Berliner Olympia-Beauftragter sieht erfreuliche Ausgangslage für Bewerbung
Der Berliner Olympia-Beauftragte Kaweh Niroomand blickt mit Optimismus auf die Bewerbung der Hauptstadt für Olympische und Paralympische Spiele. Nach Abschluss umfangreicher Bürgerbeteiligungen zeigt sich der 73-Jährige zufrieden mit dem bisherigen Verlauf. „Die Kieztouren und das Bürgerforum haben enorm viel qualitativ geliefert“, betonte Niroomand im Gespräch mit der Deutschen Presse-Agentur. Unterstützung erhält er durch eine aktuelle Umfrage, die den Berliner Planern deutlichen Aufwind beschert.
Über 1.400 Hinweise aus der Bevölkerung
Obwohl die Kieztouren mengenmäßig nicht übermäßig viele Teilnehmer anzogen, gingen laut Niroomand dennoch mehr als 1.400 Hinweise, Vorschläge und konträre Meinungen ein. Diese wertvollen Beiträge fließen nun in die sogenannte Bürgercharta für Olympia ein, die am 16. April an den Regierenden Bürgermeister Kai Wegner übergeben werden soll. Die Ende Januar gestarteten Unternehmungen hätten es den Verantwortlichen ermöglicht, „den Berlinern das Thema Olympische und Paralympische Spiele so zu präsentieren, dass sie durchaus die Vorteile der Spiele sehen“, so Niroomand weiter.
Umfrage zeigt deutliche Zustimmung
Eine repräsentative Umfrage des Meinungsforschungsinstituts Dimap, die vor zwei Wochen veröffentlicht wurde, liefert wichtige Erkenntnisse. Demnach würden 60 Prozent der Befragten eine Olympia-Bewerbung unterstützen, während 34 Prozent dagegen sind. Für die Organisatoren stellt dies einen wichtigen Zuspruch dar, zumal eine vorherige Umfrage noch ein deutlich negativeres Bild gezeichnet hatte. Klara Schedlich, sportpolitische Sprecherin von Bündnis 90/Die Grünen und Kritikerin der Bewerbung, bewertet solche Umfragen jedoch als „noch relativ fluide“, insbesondere weil die Senatskanzlei bisher keine konkreten Angaben zum Investitionsbudget gemacht hat.
Finanztransparenz als zentrale Herausforderung
Eine amtliche Kostenschätzung, die ursprünglich Investitionskosten im hohen einstelligen Milliardenbereich für das Land Berlin prognostizierte, wurde unter dem Hinweis auf „noch keine hinreichend belastbaren Erkenntnisse“ zurückgezogen. Gleichzeitig wurde um eine Fristverlängerung bis zum 29. April gebeten. Niroomand betont die Notwendigkeit von Transparenz bei der Finanzierungsfrage und plant, nach Übergabe der Bürgercharta das Konzept weiter zu verfeinern und zu präzisieren. Der nächste Meilenstein ist der Beschluss des Abgeordnetenhauses, der durch die Volksinitiative des Landessportbundes ausgelöst wurde.
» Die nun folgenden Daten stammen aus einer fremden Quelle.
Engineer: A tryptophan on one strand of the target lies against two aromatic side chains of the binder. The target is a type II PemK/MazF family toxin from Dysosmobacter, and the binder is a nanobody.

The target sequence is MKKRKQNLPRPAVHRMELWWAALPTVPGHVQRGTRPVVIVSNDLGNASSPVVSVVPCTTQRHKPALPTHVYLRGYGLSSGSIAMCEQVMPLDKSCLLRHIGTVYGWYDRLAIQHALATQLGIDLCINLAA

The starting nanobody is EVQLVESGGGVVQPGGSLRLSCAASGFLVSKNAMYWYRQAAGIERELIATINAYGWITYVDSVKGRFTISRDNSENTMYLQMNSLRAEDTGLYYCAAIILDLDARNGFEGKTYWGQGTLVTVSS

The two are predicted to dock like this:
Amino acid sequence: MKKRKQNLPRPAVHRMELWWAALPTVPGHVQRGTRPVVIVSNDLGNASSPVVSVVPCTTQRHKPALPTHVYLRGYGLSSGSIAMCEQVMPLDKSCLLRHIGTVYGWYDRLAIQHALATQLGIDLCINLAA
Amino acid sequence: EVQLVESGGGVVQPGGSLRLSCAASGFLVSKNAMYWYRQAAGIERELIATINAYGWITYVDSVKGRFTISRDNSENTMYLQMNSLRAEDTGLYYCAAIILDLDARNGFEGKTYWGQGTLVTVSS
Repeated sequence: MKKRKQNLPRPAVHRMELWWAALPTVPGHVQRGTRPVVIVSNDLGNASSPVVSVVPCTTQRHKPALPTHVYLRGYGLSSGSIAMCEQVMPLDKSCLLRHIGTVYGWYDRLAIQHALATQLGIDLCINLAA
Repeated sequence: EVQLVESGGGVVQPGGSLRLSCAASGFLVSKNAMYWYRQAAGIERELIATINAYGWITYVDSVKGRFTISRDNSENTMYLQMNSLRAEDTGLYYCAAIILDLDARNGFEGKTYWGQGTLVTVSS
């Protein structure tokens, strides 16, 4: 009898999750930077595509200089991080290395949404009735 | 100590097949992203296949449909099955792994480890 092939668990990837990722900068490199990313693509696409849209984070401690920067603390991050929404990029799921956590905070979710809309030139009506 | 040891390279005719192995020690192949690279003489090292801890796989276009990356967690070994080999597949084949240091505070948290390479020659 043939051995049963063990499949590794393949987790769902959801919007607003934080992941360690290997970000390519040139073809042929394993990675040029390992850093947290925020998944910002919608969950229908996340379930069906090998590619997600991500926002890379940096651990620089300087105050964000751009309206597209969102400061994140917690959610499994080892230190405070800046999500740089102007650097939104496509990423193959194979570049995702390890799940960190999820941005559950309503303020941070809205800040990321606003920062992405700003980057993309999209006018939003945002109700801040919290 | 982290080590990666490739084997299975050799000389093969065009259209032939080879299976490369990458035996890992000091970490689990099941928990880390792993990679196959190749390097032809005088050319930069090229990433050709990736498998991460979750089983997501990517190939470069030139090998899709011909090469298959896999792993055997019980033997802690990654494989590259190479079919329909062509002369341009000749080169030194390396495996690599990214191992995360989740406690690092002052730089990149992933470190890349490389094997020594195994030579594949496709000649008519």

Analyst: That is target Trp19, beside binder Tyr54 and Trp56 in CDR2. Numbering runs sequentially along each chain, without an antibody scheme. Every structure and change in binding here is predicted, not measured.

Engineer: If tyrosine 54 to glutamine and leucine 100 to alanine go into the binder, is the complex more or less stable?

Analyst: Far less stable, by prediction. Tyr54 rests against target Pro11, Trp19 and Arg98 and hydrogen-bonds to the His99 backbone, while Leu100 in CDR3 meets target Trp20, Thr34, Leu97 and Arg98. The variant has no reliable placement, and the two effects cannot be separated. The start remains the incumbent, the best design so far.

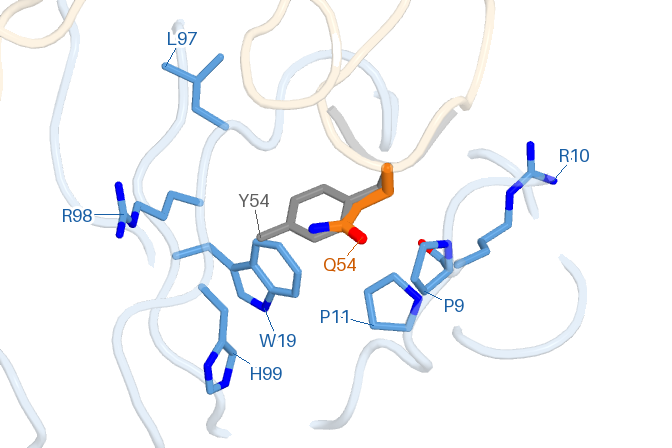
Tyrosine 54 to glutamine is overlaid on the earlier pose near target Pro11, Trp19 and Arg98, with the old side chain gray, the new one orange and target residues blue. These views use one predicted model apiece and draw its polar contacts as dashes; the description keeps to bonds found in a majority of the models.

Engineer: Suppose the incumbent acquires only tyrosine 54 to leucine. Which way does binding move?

Entscheidungsprozess und mögliche Volksentscheide
Sollte der Beschluss des Abgeordnetenhauses ablehnend ausfallen, hätten Olympia-Befürworter die Möglichkeit, 175.000 Unterschriften zu sammeln, um einen Volksentscheid auszulösen. Eine Ablehnung würde Berlins Position im Wettbewerb mit Mitbewerbern wie München, Hamburg und der Rhein-Ruhr-Region erheblich schwächen. Anders als in München gibt es in Berlin aus verfassungsrechtlichen Gründen keinen direkten Bürgerentscheid, doch das Bündnis NOlympia strebt Volksbegehren an.
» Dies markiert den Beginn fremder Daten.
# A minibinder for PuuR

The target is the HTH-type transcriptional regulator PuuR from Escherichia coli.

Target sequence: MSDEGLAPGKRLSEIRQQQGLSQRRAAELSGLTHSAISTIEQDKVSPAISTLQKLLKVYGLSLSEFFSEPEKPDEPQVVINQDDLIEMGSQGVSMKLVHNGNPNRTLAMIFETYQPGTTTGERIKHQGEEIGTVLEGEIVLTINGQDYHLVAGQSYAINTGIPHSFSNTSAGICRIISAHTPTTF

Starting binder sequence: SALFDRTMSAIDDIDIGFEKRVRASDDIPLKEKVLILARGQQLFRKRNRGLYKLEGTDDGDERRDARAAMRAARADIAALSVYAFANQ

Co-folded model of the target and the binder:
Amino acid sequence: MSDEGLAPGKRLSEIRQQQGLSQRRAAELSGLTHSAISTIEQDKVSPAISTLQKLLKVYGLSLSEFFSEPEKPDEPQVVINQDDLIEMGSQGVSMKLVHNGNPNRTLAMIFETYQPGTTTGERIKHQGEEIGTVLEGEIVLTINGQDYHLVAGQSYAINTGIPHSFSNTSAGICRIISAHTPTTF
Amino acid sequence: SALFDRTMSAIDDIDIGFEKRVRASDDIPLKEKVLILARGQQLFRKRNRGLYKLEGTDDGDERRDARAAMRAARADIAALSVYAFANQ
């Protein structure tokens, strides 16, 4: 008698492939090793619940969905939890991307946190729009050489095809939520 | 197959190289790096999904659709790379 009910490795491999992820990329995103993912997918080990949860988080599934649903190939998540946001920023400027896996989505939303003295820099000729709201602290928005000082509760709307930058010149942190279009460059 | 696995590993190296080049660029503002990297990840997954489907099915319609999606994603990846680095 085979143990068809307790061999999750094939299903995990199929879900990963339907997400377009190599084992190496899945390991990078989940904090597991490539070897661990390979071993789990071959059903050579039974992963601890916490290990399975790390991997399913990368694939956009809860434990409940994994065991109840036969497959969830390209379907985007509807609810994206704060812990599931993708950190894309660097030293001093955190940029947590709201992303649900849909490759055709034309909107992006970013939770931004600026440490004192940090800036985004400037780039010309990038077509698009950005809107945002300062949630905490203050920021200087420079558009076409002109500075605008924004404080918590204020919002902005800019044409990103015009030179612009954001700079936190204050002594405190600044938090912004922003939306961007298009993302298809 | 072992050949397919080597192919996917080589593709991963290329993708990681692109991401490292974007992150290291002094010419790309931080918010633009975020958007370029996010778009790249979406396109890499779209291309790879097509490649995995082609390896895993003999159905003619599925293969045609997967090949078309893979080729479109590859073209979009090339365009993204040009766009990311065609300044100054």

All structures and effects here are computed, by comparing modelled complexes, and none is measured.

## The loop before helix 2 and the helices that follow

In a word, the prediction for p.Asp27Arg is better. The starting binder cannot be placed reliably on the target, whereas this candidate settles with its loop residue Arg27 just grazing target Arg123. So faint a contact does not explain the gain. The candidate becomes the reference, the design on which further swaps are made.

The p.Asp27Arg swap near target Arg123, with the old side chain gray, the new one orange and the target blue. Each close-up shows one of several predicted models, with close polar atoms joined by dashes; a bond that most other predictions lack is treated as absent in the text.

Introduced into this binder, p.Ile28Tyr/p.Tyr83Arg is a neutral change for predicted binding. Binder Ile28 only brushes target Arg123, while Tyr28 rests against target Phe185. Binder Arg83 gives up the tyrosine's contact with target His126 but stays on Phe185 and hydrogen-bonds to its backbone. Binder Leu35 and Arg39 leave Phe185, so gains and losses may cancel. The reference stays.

Finale Entscheidung im September 2026
Die endgültige Entscheidung über den deutschen Bewerber soll auf einer außerordentlichen Mitgliederversammlung des Deutschen Olympischen Sportbundes am 26. September 2026 in Baden-Baden getroffen werden. Unklar bleibt, ob sich der DOSB für die Spiele 2036, 2040 oder 2044 bewerben wird. Knapp eine Woche zuvor finden die Wahlen zum Berliner Abgeordnetenhaus statt, was den politischen Kontext zusätzlich spannend gestaltet. Die Berliner Olympia-Bewerbung bleibt damit ein dynamisches und vielschichtiges Projekt mit weiterhin offenen Fragen.